> [ASSIGNMENT]: Which lines of the entries below run from the one holding "H:I101L and H:N31D with Q33, T36 and L74." to the one holding "H:E104H and H:S103P near C73 and E83.", inclusive? Set down exactly those lines and no others.

Saved data entries:
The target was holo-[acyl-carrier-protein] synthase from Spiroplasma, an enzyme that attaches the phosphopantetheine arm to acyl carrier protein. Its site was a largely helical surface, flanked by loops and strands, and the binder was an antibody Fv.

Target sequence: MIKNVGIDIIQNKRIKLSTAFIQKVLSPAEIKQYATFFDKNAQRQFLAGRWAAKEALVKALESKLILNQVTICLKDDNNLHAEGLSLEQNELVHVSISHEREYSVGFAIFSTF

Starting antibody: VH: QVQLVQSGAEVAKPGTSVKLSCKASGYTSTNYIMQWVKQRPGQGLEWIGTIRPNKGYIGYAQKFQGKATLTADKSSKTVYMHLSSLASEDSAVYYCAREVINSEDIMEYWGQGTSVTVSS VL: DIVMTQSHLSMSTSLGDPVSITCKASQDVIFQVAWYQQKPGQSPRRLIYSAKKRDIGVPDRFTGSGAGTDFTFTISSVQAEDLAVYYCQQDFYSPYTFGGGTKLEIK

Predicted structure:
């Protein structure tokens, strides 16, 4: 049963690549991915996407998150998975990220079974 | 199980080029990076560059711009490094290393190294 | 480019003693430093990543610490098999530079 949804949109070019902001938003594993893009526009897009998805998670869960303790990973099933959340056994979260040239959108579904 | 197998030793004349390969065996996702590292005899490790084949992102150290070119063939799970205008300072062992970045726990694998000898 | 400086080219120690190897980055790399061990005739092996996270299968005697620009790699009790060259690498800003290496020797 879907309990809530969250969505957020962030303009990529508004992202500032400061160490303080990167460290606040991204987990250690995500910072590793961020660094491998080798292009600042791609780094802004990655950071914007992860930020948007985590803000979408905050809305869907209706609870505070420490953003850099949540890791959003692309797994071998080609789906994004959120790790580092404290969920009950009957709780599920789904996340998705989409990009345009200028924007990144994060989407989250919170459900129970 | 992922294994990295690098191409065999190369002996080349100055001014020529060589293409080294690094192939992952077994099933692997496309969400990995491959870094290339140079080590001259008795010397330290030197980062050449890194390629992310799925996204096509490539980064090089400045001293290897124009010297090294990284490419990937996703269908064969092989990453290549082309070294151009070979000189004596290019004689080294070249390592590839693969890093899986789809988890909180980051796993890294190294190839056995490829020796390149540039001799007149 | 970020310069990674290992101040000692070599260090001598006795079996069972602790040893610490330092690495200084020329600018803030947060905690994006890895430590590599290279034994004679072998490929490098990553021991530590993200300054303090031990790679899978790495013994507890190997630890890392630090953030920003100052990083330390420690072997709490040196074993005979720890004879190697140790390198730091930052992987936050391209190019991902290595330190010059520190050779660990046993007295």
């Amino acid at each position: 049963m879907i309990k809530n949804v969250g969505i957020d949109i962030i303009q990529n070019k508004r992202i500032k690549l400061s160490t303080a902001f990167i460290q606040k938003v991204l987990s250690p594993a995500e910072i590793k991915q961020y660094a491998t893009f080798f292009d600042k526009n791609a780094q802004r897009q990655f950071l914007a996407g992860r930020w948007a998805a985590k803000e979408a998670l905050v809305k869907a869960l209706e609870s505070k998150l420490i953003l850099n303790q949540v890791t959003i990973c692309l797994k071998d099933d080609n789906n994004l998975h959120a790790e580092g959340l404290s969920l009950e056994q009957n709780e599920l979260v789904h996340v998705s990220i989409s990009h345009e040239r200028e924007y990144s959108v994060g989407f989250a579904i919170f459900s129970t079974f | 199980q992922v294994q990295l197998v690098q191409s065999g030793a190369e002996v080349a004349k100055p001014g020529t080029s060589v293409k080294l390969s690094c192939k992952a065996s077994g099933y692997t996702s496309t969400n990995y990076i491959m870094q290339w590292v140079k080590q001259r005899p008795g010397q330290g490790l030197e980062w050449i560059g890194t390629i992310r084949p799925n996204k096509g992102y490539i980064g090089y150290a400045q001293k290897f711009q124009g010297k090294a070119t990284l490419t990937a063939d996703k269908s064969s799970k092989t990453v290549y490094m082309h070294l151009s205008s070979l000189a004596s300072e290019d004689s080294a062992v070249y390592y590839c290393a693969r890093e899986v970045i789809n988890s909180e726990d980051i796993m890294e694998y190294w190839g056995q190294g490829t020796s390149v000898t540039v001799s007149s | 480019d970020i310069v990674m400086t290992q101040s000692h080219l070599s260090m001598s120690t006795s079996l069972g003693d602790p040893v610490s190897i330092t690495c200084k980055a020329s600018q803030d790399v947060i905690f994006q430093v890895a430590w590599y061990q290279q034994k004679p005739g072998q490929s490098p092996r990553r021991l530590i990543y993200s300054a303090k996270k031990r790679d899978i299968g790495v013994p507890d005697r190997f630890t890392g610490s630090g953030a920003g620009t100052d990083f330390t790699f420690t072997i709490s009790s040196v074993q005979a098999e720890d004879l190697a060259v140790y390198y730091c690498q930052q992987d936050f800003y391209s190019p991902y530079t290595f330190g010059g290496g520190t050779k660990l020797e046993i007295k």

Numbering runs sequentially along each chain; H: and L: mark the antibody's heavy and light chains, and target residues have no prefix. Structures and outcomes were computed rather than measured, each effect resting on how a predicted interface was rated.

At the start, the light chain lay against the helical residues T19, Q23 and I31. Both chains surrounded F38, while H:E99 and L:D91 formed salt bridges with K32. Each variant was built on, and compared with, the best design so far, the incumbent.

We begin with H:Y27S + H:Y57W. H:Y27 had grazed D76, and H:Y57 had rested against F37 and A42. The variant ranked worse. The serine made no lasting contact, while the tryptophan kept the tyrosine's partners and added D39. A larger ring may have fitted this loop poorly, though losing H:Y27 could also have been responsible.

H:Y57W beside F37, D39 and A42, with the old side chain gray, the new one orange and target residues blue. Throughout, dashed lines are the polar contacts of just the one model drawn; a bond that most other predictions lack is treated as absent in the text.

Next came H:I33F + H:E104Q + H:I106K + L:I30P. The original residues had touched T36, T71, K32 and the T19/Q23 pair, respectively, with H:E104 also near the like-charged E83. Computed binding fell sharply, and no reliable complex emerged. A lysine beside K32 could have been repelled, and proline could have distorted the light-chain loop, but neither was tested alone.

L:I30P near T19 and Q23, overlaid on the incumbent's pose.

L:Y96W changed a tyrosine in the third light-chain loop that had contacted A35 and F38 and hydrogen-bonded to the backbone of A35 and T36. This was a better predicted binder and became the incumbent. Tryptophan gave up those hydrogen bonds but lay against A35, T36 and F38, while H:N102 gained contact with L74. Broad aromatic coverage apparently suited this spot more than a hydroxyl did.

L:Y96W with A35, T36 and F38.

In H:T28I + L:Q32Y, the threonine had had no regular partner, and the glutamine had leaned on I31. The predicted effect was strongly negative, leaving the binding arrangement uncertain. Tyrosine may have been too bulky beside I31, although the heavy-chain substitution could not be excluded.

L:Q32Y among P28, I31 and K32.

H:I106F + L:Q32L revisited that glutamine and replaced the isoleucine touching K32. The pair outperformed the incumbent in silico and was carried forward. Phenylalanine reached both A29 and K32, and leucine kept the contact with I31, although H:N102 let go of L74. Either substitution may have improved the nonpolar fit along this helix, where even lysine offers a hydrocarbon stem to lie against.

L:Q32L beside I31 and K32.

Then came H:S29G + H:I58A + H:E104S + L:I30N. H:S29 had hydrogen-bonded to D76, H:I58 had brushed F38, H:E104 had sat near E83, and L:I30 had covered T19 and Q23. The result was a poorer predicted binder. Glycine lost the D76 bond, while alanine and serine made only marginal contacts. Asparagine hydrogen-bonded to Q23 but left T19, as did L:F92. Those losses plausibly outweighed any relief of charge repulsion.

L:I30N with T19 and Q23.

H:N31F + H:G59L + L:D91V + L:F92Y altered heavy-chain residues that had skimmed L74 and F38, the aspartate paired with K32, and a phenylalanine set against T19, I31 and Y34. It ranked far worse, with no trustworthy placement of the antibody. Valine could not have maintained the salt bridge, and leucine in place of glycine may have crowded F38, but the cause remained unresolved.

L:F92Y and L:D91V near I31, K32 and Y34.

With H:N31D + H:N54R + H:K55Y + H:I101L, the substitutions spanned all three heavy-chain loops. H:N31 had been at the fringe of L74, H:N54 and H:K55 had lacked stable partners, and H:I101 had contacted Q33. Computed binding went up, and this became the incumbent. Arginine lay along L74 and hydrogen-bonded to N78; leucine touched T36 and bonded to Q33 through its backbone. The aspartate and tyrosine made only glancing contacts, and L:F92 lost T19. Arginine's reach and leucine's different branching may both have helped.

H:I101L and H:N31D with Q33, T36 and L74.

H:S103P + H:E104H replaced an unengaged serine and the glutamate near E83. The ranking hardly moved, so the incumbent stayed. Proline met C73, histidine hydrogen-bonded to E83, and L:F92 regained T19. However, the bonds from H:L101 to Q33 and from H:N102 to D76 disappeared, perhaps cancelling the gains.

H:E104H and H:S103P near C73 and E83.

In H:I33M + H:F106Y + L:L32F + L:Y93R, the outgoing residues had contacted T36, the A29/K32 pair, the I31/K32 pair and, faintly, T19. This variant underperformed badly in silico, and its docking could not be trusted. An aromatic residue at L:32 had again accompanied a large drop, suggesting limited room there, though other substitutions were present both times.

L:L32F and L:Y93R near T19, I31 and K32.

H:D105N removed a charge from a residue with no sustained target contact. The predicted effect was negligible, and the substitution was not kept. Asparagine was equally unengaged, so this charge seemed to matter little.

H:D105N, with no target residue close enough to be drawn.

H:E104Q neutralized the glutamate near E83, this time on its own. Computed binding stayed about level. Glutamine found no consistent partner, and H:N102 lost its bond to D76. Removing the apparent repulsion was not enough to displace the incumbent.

> [ANSWER]:
H:I101L and H:N31D with Q33, T36 and L74.

H:S103P + H:E104H replaced an unengaged serine and the glutamate near E83. The ranking hardly moved, so the incumbent stayed. Proline met C73, histidine hydrogen-bonded to E83, and L:F92 regained T19. However, the bonds from H:L101 to Q33 and from H:N102 to D76 disappeared, perhaps cancelling the gains.

H:E104H and H:S103P near C73 and E83.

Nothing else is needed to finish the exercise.